The reports were varied and confusing: a plane had crashed into the White House and blown up. It hadn't hit the White House, but had been shot down by the Secret Service snipers on the roof and exploded in the gardens near the Ellipse. There hadn't been a plane, but a bomb in a car that had somehow gotten through the security at the gates and exploded right beside the building. Not one car, but two cars and two explosions. Not inside the gates but outside them. A plane and a car. Not a plane or a car bomb at all, but one of the crazies in Lafayette Square, who'd gotten tired of waving his sign calling for the end of the world and decided to do something more dramatic to bring it on.

Meanwhile the number of casualties at the two Metro stations was growing, and there were reports of unspecified incidents at the Capitol and the State Department, while a fiery pileup on the Beltway might have been caused by an explosion in the densely-packed morning rush-hour traffic. And then, unexpectedly, reports of new attacks in different cities around the country: bombs had gone off, almost simultaneously, in the subways in New York and Chicago. A truck loaded with explosives drove through the doors at a major shopping mall in St. Louis. And another, a little while later, at Disneyworld. There was no mistaking the accuracy of some of the reports: the pictures of people staggering from the subways and out of the mall were terrifying.

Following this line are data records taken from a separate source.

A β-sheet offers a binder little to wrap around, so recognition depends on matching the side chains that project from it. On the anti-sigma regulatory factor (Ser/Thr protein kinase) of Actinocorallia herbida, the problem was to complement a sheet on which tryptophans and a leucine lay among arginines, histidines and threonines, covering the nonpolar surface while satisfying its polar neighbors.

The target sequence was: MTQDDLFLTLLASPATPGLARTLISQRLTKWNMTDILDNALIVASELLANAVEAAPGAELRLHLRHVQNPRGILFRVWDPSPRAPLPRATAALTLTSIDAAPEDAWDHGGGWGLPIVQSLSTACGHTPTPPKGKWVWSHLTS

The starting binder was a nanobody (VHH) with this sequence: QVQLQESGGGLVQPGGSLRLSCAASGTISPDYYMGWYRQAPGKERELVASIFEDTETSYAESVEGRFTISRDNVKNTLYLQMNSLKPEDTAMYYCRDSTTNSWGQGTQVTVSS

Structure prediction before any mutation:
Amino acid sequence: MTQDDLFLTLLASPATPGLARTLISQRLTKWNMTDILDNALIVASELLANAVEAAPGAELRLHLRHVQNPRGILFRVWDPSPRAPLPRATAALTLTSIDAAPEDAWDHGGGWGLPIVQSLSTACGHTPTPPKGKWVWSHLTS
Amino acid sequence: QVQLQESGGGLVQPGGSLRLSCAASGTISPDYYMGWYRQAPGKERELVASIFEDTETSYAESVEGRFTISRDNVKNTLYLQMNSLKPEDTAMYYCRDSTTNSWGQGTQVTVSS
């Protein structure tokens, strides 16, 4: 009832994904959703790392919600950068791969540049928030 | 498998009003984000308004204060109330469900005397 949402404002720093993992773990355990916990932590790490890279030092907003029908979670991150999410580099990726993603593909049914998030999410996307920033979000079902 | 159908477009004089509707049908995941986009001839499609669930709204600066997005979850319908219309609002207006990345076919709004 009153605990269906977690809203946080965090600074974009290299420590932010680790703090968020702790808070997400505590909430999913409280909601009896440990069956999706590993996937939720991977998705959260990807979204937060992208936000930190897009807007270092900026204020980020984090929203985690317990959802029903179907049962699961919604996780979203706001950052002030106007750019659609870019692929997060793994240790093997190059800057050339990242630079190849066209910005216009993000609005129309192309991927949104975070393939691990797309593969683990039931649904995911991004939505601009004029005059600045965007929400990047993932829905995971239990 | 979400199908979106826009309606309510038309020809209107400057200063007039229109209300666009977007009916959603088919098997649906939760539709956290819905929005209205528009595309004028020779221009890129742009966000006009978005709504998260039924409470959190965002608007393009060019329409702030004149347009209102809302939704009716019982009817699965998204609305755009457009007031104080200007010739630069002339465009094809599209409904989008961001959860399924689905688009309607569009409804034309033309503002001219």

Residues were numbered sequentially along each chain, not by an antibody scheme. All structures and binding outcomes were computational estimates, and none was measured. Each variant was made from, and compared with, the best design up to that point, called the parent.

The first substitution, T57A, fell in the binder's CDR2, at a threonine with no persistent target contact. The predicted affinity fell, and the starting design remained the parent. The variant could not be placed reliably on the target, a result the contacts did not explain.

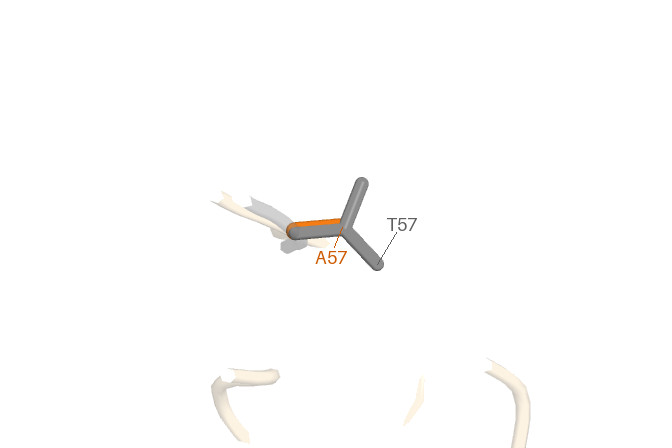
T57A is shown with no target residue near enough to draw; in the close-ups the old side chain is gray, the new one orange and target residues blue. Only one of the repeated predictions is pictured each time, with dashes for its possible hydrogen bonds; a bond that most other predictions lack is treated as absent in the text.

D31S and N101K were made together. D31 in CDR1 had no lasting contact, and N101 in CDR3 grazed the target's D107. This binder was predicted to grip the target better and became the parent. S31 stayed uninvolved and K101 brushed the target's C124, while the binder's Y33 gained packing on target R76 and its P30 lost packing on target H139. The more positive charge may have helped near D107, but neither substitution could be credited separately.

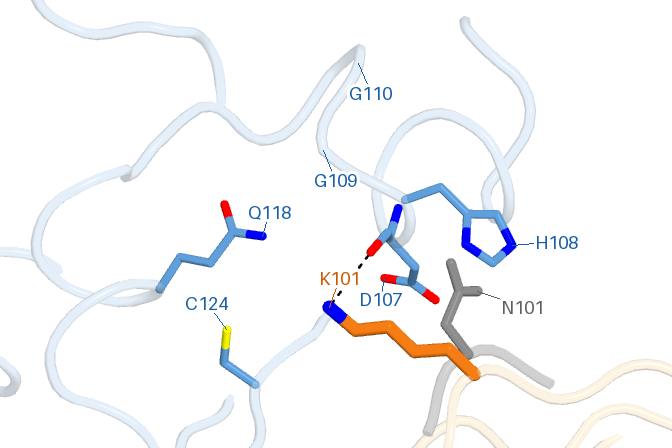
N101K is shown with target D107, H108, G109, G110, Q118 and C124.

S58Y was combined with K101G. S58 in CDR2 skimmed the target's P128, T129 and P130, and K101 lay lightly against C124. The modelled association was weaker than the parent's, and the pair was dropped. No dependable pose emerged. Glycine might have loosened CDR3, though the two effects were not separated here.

Finally, at a little after 12:00 noon, Donna's picture flashed on the screen. She looked pale and Josh could tell she was upset, but she spoke firmly. At a few minutes before 8:00 that morning there had been what appeared to be a suicide bombing on Pennsylvania Avenue, close to the White House gates. A number of people had been injured, but the exact number of casualties was not known at this time. Moments later, a small twin-engine aircraft had crashed near the back of the White House and exploded. There was some damage to the building, but she was unable to report on the extent of it or on the number of casualties at this time. The President and his family had not been injured.

There had also been bombings at two Metro stations in the downtown area around the same time, and later in the morning at subway stations in Chicago and New York, and a shopping mall in Saint Louis. An attempted attack at Disneyworld had been thwarted by alert security personnel, and the driver of the truck arrested. The President was deeply grieved and angered by these attacks on United States citizens and the United States government. No, she could not comment on the extent of the damage to the White House, the whereabouts of the President, or when he would be addressing the nation. No, she could not comment on how the bombing had taken place in the section of Pennsylvania Avenue that was supposed to be secure, or how the airplane had evaded the no-fly zone over downtown Washington and the Secret Service precautions around the building. The White House did not comment on matters of security. She would not take any further questions at this time.

Josh pushed himself out of his couch, went upstairs, and packed a bag. Then he got in his car and started driving. Washington wasn't the sanest place to go at the moment, but it never occurred to him that he should be doing anything else.